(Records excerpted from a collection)

------------

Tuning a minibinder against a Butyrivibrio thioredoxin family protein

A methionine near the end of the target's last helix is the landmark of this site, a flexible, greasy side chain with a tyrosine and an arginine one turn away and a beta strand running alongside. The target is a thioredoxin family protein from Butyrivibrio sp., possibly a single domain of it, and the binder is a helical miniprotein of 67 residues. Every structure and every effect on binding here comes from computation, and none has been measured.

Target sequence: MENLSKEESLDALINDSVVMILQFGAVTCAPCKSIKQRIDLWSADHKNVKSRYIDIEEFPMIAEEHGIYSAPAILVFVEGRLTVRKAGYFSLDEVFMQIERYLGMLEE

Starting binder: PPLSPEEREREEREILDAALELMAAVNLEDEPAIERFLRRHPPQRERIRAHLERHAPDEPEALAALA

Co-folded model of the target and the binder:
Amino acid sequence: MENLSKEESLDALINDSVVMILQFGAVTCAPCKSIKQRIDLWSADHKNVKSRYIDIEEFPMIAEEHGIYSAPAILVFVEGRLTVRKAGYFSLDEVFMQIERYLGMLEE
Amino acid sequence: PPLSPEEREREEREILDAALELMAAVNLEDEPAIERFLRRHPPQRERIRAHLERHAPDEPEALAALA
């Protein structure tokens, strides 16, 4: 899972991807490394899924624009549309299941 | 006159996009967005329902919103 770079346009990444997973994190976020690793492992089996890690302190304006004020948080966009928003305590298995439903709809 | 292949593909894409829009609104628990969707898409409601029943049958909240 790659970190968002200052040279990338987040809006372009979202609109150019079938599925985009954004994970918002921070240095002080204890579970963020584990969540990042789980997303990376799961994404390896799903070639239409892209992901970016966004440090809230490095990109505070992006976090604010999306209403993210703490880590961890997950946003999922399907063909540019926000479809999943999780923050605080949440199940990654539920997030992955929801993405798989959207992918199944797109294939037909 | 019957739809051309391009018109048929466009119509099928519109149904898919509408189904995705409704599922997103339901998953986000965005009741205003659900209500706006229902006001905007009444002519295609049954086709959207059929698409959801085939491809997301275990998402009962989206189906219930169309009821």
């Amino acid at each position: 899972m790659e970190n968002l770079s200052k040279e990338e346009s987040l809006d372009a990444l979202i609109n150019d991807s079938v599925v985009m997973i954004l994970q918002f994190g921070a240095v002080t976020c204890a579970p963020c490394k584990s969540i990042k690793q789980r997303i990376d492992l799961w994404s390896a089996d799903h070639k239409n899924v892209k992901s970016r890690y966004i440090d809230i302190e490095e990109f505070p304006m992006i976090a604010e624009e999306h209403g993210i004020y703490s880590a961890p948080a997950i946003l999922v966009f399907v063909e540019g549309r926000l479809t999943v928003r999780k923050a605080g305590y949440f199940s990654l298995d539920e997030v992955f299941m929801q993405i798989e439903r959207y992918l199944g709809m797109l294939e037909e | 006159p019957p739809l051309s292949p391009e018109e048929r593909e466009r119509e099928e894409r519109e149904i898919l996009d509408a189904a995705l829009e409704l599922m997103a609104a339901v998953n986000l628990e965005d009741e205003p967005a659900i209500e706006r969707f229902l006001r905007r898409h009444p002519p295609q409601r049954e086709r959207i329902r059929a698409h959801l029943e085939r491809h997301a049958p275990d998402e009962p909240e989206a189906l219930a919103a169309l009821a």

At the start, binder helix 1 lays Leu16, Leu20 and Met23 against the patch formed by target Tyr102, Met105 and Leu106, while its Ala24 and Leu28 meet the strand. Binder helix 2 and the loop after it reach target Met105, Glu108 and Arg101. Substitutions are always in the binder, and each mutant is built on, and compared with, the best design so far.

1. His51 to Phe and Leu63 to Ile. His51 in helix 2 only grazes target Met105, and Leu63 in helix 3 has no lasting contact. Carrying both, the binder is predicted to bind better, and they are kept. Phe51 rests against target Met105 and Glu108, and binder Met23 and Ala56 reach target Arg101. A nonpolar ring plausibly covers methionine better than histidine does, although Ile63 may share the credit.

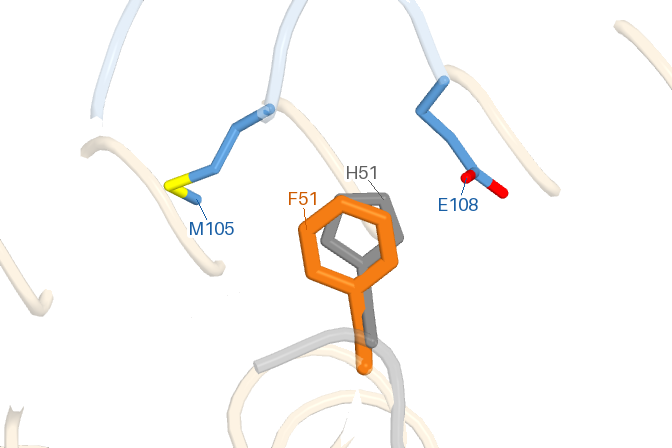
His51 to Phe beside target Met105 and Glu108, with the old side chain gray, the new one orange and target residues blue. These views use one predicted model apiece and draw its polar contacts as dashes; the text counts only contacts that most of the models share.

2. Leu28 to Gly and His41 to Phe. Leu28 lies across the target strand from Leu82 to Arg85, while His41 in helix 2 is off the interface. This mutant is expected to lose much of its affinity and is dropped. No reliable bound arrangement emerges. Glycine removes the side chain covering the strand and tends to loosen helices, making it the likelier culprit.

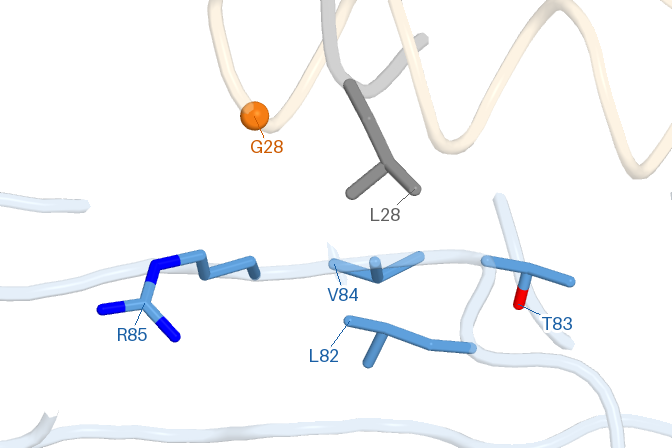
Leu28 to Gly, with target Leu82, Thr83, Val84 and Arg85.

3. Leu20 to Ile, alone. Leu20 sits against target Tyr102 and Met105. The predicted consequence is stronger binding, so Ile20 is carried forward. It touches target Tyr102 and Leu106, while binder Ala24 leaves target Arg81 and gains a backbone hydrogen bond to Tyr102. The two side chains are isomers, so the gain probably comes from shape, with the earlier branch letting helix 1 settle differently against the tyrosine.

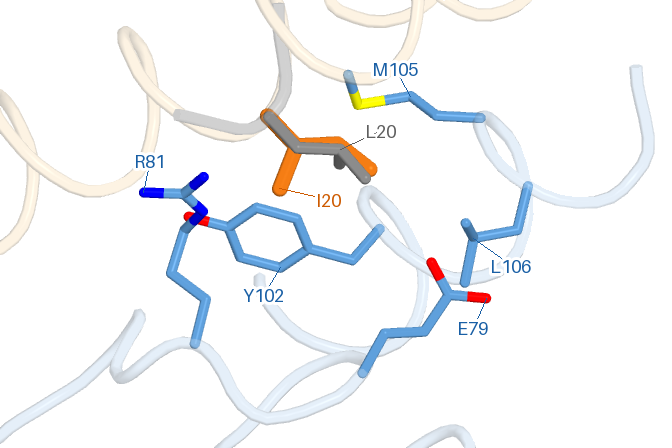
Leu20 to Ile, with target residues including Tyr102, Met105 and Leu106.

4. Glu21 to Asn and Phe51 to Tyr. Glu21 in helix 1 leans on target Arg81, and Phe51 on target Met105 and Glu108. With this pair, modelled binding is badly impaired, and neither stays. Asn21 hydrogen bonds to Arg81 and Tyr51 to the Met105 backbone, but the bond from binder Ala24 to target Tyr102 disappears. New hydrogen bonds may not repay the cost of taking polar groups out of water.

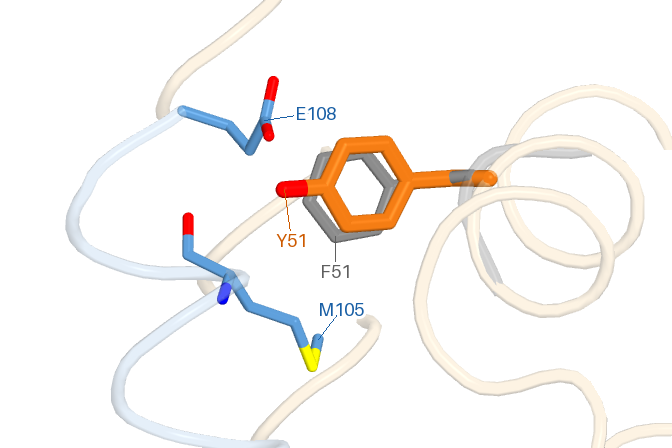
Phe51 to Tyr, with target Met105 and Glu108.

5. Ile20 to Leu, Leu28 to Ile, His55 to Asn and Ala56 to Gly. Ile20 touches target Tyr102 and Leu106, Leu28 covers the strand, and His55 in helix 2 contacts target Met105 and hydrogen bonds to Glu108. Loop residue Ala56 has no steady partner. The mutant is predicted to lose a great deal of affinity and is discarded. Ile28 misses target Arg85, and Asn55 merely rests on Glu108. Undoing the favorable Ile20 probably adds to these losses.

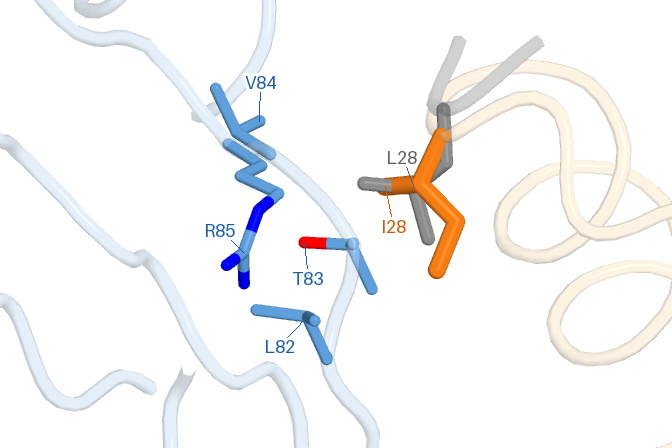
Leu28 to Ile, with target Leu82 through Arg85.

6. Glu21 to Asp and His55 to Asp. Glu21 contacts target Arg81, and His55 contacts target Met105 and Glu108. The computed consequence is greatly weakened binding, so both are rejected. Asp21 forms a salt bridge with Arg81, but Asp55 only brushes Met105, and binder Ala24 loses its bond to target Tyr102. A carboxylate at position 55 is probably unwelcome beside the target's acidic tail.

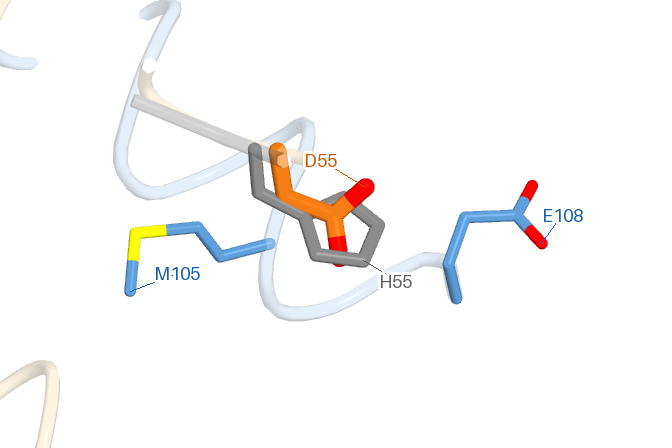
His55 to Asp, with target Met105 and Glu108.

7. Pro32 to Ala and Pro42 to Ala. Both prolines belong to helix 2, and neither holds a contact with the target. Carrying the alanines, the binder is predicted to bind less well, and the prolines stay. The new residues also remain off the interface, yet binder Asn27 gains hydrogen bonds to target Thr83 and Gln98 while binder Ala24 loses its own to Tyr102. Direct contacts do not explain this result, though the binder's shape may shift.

------------

#### Problem statement
Each record should be written out again exactly, though without its pictures.

#### Response for this exercise
Tuning a minibinder against a Butyrivibrio thioredoxin family protein

A methionine near the end of the target's last helix is the landmark of this site, a flexible, greasy side chain with a tyrosine and an arginine one turn away and a beta strand running alongside. The target is a thioredoxin family protein from Butyrivibrio sp., possibly a single domain of it, and the binder is a helical miniprotein of 67 residues. Every structure and every effect on binding here comes from computation, and none has been measured.

Target sequence: MENLSKEESLDALINDSVVMILQFGAVTCAPCKSIKQRIDLWSADHKNVKSRYIDIEEFPMIAEEHGIYSAPAILVFVEGRLTVRKAGYFSLDEVFMQIERYLGMLEE

Starting binder: PPLSPEEREREEREILDAALELMAAVNLEDEPAIERFLRRHPPQRERIRAHLERHAPDEPEALAALA

Co-folded model of the target and the binder:
Amino acid sequence: MENLSKEESLDALINDSVVMILQFGAVTCAPCKSIKQRIDLWSADHKNVKSRYIDIEEFPMIAEEHGIYSAPAILVFVEGRLTVRKAGYFSLDEVFMQIERYLGMLEE
Amino acid sequence: PPLSPEEREREEREILDAALELMAAVNLEDEPAIERFLRRHPPQRERIRAHLERHAPDEPEALAALA
């Protein structure tokens, strides 16, 4: 899972991807490394899924624009549309299941 | 006159996009967005329902919103 770079346009990444997973994190976020690793492992089996890690302190304006004020948080966009928003305590298995439903709809 | 292949593909894409829009609104628990969707898409409601029943049958909240 790659970190968002200052040279990338987040809006372009979202609109150019079938599925985009954004994970918002921070240095002080204890579970963020584990969540990042789980997303990376799961994404390896799903070639239409892209992901970016966004440090809230490095990109505070992006976090604010999306209403993210703490880590961890997950946003999922399907063909540019926000479809999943999780923050605080949440199940990654539920997030992955929801993405798989959207992918199944797109294939037909 | 019957739809051309391009018109048929466009119509099928519109149904898919509408189904995705409704599922997103339901998953986000965005009741205003659900209500706006229902006001905007009444002519295609049954086709959207059929698409959801085939491809997301275990998402009962989206189906219930169309009821």
């Amino acid at each position: 899972m790659e970190n968002l770079s200052k040279e990338e346009s987040l809006d372009a990444l979202i609109n150019d991807s079938v599925v985009m997973i954004l994970q918002f994190g921070a240095v002080t976020c204890a579970p963020c490394k584990s969540i990042k690793q789980r997303i990376d492992l799961w994404s390896a089996d799903h070639k239409n899924v892209k992901s970016r890690y966004i440090d809230i302190e490095e990109f505070p304006m992006i976090a604010e624009e999306h209403g993210i004020y703490s880590a961890p948080a997950i946003l999922v966009f399907v063909e540019g549309r926000l479809t999943v928003r999780k923050a605080g305590y949440f199940s990654l298995d539920e997030v992955f299941m929801q993405i798989e439903r959207y992918l199944g709809m797109l294939e037909e | 006159p019957p739809l051309s292949p391009e018109e048929r593909e466009r119509e099928e894409r519109e149904i898919l996009d509408a189904a995705l829009e409704l599922m997103a609104a339901v998953n986000l628990e965005d009741e205003p967005a659900i209500e706006r969707f229902l006001r905007r898409h009444p002519p295609q409601r049954e086709r959207i329902r059929a698409h959801l029943e085939r491809h997301a049958p275990d998402e009962p909240e989206a189906l219930a919103a169309l009821a």

At the start, binder helix 1 lays Leu16, Leu20 and Met23 against the patch formed by target Tyr102, Met105 and Leu106, while its Ala24 and Leu28 meet the strand. Binder helix 2 and the loop after it reach target Met105, Glu108 and Arg101. Substitutions are always in the binder, and each mutant is built on, and compared with, the best design so far.

1. His51 to Phe and Leu63 to Ile. His51 in helix 2 only grazes target Met105, and Leu63 in helix 3 has no lasting contact. Carrying both, the binder is predicted to bind better, and they are kept. Phe51 rests against target Met105 and Glu108, and binder Met23 and Ala56 reach target Arg101. A nonpolar ring plausibly covers methionine better than histidine does, although Ile63 may share the credit.

His51 to Phe beside target Met105 and Glu108, with the old side chain gray, the new one orange and target residues blue. These views use one predicted model apiece and draw its polar contacts as dashes; the text counts only contacts that most of the models share.

2. Leu28 to Gly and His41 to Phe. Leu28 lies across the target strand from Leu82 to Arg85, while His41 in helix 2 is off the interface. This mutant is expected to lose much of its affinity and is dropped. No reliable bound arrangement emerges. Glycine removes the side chain covering the strand and tends to loosen helices, making it the likelier culprit.

Leu28 to Gly, with target Leu82, Thr83, Val84 and Arg85.

3. Leu20 to Ile, alone. Leu20 sits against target Tyr102 and Met105. The predicted consequence is stronger binding, so Ile20 is carried forward. It touches target Tyr102 and Leu106, while binder Ala24 leaves target Arg81 and gains a backbone hydrogen bond to Tyr102. The two side chains are isomers, so the gain probably comes from shape, with the earlier branch letting helix 1 settle differently against the tyrosine.

Leu20 to Ile, with target residues including Tyr102, Met105 and Leu106.

4. Glu21 to Asn and Phe51 to Tyr. Glu21 in helix 1 leans on target Arg81, and Phe51 on target Met105 and Glu108. With this pair, modelled binding is badly impaired, and neither stays. Asn21 hydrogen bonds to Arg81 and Tyr51 to the Met105 backbone, but the bond from binder Ala24 to target Tyr102 disappears. New hydrogen bonds may not repay the cost of taking polar groups out of water.

Phe51 to Tyr, with target Met105 and Glu108.

5. Ile20 to Leu, Leu28 to Ile, His55 to Asn and Ala56 to Gly. Ile20 touches target Tyr102 and Leu106, Leu28 covers the strand, and His55 in helix 2 contacts target Met105 and hydrogen bonds to Glu108. Loop residue Ala56 has no steady partner. The mutant is predicted to lose a great deal of affinity and is discarded. Ile28 misses target Arg85, and Asn55 merely rests on Glu108. Undoing the favorable Ile20 probably adds to these losses.

Leu28 to Ile, with target Leu82 through Arg85.

6. Glu21 to Asp and His55 to Asp. Glu21 contacts target Arg81, and His55 contacts target Met105 and Glu108. The computed consequence is greatly weakened binding, so both are rejected. Asp21 forms a salt bridge with Arg81, but Asp55 only brushes Met105, and binder Ala24 loses its bond to target Tyr102. A carboxylate at position 55 is probably unwelcome beside the target's acidic tail.

His55 to Asp, with target Met105 and Glu108.

7. Pro32 to Ala and Pro42 to Ala. Both prolines belong to helix 2, and neither holds a contact with the target. Carrying the alanines, the binder is predicted to bind less well, and the prolines stay. The new residues also remain off the interface, yet binder Asn27 gains hydrogen bonds to target Thr83 and Gln98 while binder Ala24 loses its own to Tyr102. Direct contacts do not explain this result, though the binder's shape may shift.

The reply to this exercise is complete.